* _Work request_
Retype the listing below exactly, pictures removed.
Content starts
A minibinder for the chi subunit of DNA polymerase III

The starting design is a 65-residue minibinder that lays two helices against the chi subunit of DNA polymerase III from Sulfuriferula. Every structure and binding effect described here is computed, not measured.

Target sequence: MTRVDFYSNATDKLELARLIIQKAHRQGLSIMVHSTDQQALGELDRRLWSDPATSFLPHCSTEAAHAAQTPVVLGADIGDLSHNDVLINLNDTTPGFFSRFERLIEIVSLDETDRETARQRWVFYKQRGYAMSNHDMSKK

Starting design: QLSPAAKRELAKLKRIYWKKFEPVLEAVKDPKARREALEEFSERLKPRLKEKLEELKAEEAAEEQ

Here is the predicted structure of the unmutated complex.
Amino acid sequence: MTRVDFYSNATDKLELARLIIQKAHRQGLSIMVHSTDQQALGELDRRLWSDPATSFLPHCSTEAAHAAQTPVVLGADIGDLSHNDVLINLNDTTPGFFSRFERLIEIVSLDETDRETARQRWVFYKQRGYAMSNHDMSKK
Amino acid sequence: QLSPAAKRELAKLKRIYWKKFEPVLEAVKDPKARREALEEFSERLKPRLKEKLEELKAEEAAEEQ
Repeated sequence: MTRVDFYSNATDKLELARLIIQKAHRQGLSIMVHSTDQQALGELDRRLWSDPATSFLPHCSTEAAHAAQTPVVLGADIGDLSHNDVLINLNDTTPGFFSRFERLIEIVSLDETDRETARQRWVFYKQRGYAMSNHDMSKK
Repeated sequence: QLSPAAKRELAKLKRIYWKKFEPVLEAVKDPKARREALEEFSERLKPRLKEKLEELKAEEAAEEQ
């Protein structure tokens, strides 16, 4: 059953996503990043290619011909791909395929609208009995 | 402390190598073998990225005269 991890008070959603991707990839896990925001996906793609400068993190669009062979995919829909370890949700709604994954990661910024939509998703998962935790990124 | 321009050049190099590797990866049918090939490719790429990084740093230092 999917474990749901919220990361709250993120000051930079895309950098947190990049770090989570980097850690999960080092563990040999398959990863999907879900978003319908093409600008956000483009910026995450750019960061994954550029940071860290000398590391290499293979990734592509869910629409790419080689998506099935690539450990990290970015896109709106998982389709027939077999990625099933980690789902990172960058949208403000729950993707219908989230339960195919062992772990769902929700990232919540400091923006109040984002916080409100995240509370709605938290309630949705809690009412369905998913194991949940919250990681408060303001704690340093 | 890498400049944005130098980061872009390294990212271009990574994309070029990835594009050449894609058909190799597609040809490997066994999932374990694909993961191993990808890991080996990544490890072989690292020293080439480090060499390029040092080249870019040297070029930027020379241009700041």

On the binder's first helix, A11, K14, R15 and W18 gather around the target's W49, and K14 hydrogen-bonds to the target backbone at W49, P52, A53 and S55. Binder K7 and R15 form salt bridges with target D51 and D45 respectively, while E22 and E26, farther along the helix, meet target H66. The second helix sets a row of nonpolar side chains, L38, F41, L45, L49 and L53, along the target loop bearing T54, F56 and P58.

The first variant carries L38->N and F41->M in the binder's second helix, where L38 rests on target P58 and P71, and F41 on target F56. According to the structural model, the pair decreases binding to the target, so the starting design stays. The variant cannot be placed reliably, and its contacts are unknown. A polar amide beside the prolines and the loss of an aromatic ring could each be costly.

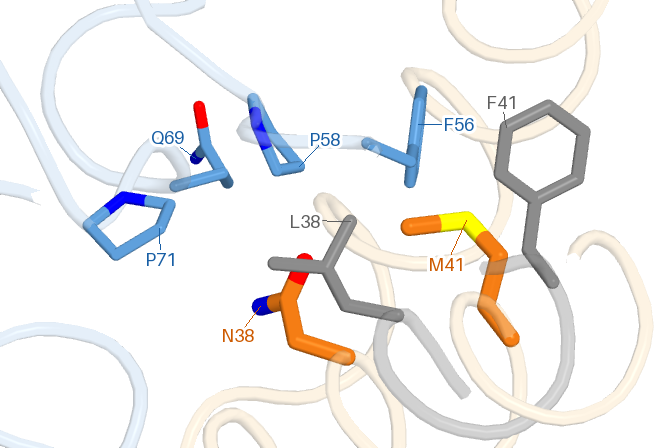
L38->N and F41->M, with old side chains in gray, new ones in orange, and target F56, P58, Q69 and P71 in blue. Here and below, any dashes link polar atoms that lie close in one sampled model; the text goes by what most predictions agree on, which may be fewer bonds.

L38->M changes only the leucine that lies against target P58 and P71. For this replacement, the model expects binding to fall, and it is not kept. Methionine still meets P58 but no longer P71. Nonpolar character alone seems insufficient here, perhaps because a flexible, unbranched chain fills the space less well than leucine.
Content ends
* _Task output_
A minibinder for the chi subunit of DNA polymerase III

The starting design is a 65-residue minibinder that lays two helices against the chi subunit of DNA polymerase III from Sulfuriferula. Every structure and binding effect described here is computed, not measured.

Target sequence: MTRVDFYSNATDKLELARLIIQKAHRQGLSIMVHSTDQQALGELDRRLWSDPATSFLPHCSTEAAHAAQTPVVLGADIGDLSHNDVLINLNDTTPGFFSRFERLIEIVSLDETDRETARQRWVFYKQRGYAMSNHDMSKK

Starting design: QLSPAAKRELAKLKRIYWKKFEPVLEAVKDPKARREALEEFSERLKPRLKEKLEELKAEEAAEEQ

Here is the predicted structure of the unmutated complex.
Amino acid sequence: MTRVDFYSNATDKLELARLIIQKAHRQGLSIMVHSTDQQALGELDRRLWSDPATSFLPHCSTEAAHAAQTPVVLGADIGDLSHNDVLINLNDTTPGFFSRFERLIEIVSLDETDRETARQRWVFYKQRGYAMSNHDMSKK
Amino acid sequence: QLSPAAKRELAKLKRIYWKKFEPVLEAVKDPKARREALEEFSERLKPRLKEKLEELKAEEAAEEQ
Repeated sequence: MTRVDFYSNATDKLELARLIIQKAHRQGLSIMVHSTDQQALGELDRRLWSDPATSFLPHCSTEAAHAAQTPVVLGADIGDLSHNDVLINLNDTTPGFFSRFERLIEIVSLDETDRETARQRWVFYKQRGYAMSNHDMSKK
Repeated sequence: QLSPAAKRELAKLKRIYWKKFEPVLEAVKDPKARREALEEFSERLKPRLKEKLEELKAEEAAEEQ
């Protein structure tokens, strides 16, 4: 059953996503990043290619011909791909395929609208009995 | 402390190598073998990225005269 991890008070959603991707990839896990925001996906793609400068993190669009062979995919829909370890949700709604994954990661910024939509998703998962935790990124 | 321009050049190099590797990866049918090939490719790429990084740093230092 999917474990749901919220990361709250993120000051930079895309950098947190990049770090989570980097850690999960080092563990040999398959990863999907879900978003319908093409600008956000483009910026995450750019960061994954550029940071860290000398590391290499293979990734592509869910629409790419080689998506099935690539450990990290970015896109709106998982389709027939077999990625099933980690789902990172960058949208403000729950993707219908989230339960195919062992772990769902929700990232919540400091923006109040984002916080409100995240509370709605938290309630949705809690009412369905998913194991949940919250990681408060303001704690340093 | 890498400049944005130098980061872009390294990212271009990574994309070029990835594009050449894609058909190799597609040809490997066994999932374990694909993961191993990808890991080996990544490890072989690292020293080439480090060499390029040092080249870019040297070029930027020379241009700041």

On the binder's first helix, A11, K14, R15 and W18 gather around the target's W49, and K14 hydrogen-bonds to the target backbone at W49, P52, A53 and S55. Binder K7 and R15 form salt bridges with target D51 and D45 respectively, while E22 and E26, farther along the helix, meet target H66. The second helix sets a row of nonpolar side chains, L38, F41, L45, L49 and L53, along the target loop bearing T54, F56 and P58.

The first variant carries L38->N and F41->M in the binder's second helix, where L38 rests on target P58 and P71, and F41 on target F56. According to the structural model, the pair decreases binding to the target, so the starting design stays. The variant cannot be placed reliably, and its contacts are unknown. A polar amide beside the prolines and the loss of an aromatic ring could each be costly.

L38->N and F41->M, with old side chains in gray, new ones in orange, and target F56, P58, Q69 and P71 in blue. Here and below, any dashes link polar atoms that lie close in one sampled model; the text goes by what most predictions agree on, which may be fewer bonds.

L38->M changes only the leucine that lies against target P58 and P71. For this replacement, the model expects binding to fall, and it is not kept. Methionine still meets P58 but no longer P71. Nonpolar character alone seems insufficient here, perhaps because a flexible, unbranched chain fills the space less well than leucine.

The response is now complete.